In 1997, to address these problems, the International Organization for Standardization (ISO) published a new standard called ISO 13616. According to this standard, international account numbers were introduced under the name IBAN, which stands for International Bank Account Number, for international transactions.

The ISO organization improved this standard in 2003 and 2007. In 2007, the ISO 13616 standard was divided into two parts. In the second part (ISO 13616-2:2007), many improvements were made and it became the accepted standard for international money transfers. The official name of this part of the standard is SWIFT, which is currently the most widely used international financial transaction method.

In Iran, since January 1, 2007, the Central Bank of Iran has made the use of Sheba mandatory for foreign exchange transfers. This number is also used in domestic interbank transactions.

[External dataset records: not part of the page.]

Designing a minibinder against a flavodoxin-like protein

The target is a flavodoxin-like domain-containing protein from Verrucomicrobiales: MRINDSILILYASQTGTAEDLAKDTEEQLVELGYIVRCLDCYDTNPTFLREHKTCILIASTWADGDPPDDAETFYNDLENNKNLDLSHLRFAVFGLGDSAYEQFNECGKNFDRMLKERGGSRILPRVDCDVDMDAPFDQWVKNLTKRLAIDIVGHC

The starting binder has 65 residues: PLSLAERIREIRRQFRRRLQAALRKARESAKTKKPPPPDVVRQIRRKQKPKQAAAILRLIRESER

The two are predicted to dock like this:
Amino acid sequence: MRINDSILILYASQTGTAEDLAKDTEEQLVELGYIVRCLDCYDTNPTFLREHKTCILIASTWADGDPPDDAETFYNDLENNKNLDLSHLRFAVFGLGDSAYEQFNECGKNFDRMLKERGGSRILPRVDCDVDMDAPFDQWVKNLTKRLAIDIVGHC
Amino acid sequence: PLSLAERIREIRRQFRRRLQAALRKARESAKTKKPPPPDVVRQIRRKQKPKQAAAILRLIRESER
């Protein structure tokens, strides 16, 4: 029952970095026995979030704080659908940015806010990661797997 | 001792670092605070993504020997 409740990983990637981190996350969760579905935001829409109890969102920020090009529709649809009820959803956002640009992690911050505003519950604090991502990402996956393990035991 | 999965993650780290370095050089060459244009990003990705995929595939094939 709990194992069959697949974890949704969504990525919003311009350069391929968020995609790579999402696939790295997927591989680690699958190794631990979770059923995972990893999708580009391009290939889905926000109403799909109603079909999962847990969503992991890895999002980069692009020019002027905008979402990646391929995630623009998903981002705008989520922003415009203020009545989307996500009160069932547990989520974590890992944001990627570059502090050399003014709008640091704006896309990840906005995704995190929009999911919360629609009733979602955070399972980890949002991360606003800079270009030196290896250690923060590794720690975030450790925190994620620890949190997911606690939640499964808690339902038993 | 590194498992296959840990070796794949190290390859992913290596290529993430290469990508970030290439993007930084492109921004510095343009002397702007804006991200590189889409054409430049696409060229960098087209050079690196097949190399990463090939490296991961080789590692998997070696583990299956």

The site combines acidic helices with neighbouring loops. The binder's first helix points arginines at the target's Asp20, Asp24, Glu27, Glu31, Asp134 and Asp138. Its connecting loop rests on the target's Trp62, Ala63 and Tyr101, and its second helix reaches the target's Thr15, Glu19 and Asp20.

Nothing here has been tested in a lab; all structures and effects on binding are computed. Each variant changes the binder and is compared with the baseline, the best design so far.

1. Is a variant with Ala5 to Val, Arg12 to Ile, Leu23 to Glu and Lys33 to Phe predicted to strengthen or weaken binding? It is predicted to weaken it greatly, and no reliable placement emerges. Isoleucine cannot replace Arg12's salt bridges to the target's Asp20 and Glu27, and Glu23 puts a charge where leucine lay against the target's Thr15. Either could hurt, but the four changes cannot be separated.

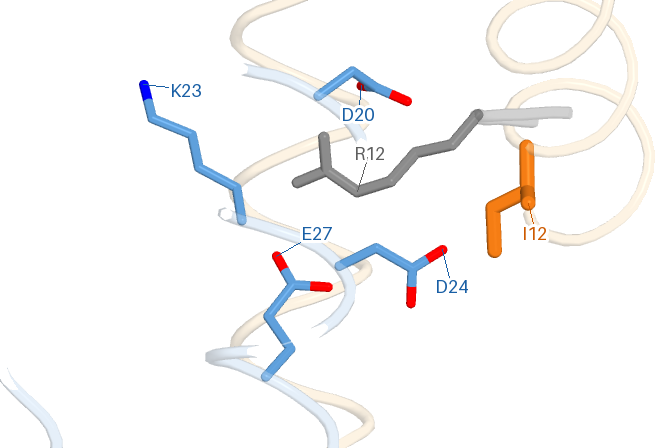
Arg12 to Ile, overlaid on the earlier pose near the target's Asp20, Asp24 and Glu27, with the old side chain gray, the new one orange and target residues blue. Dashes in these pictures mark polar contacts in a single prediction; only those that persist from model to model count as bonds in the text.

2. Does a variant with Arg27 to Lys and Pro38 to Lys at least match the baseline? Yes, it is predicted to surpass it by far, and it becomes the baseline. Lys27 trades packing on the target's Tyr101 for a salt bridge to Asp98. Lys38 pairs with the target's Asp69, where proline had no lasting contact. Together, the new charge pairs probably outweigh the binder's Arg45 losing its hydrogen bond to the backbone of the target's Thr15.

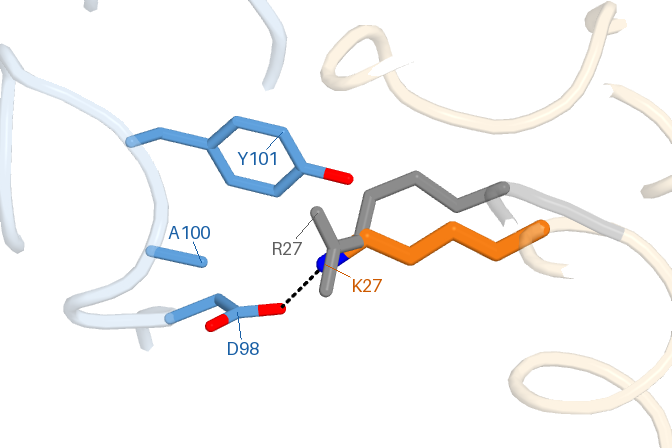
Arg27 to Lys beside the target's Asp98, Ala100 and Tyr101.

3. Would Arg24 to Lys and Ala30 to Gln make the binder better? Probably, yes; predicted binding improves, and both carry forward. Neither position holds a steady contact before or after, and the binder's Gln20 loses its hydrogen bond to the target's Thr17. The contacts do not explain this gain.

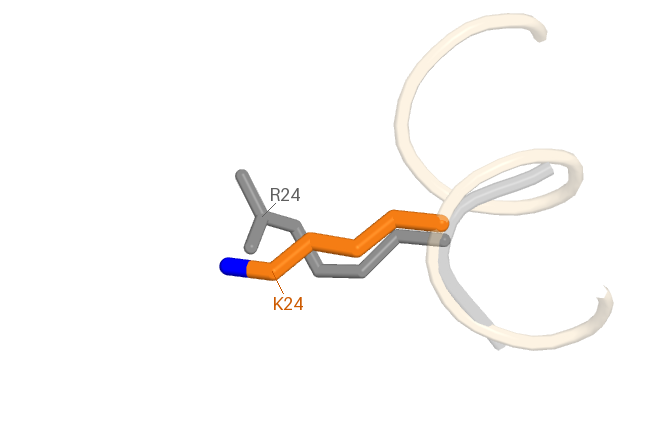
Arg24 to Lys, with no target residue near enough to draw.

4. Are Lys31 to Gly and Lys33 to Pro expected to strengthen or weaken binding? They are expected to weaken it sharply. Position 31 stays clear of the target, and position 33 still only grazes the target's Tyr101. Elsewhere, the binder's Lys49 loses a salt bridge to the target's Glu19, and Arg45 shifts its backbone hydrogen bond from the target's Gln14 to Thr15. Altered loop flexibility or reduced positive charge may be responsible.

This algorithm can also be used to validate the IBAN code of other countries; because, as mentioned, the Sheba code generation algorithm, or in other words, the IBAN code, is international and countries cannot change the algorithm for generating this code.

==Overview==
Sheba is a national standard defined within the framework of the global IBAN standard with the aim of unifying bank accounts. Banks use different methods to number their customers' accounts, which makes it difficult to transfer money between different banks. A unified format is needed for interbank money transfers. Each bank account has a unique identifier, known in Iran as the "Iranian Bank Account Identifier" or "Sheba" for short. This number in Iran starts with IR and is followed by 24 other digits.

Sheba was defined and explained by the Central Bank of the Islamic Republic of Iran in accordance with the ISO 13616 standard in order to facilitate and standardize interbank and international transactions between banks in the country, and was first implemented and made public on the website of the Central Bank of Iran. This type of account number is used exclusively in all interbank payment systems. Any bank account number can be converted into a Sheba number. Bank systems use Sheba in transfers between Iranian banks Satna and Paya, POS card readers, and Internet portals.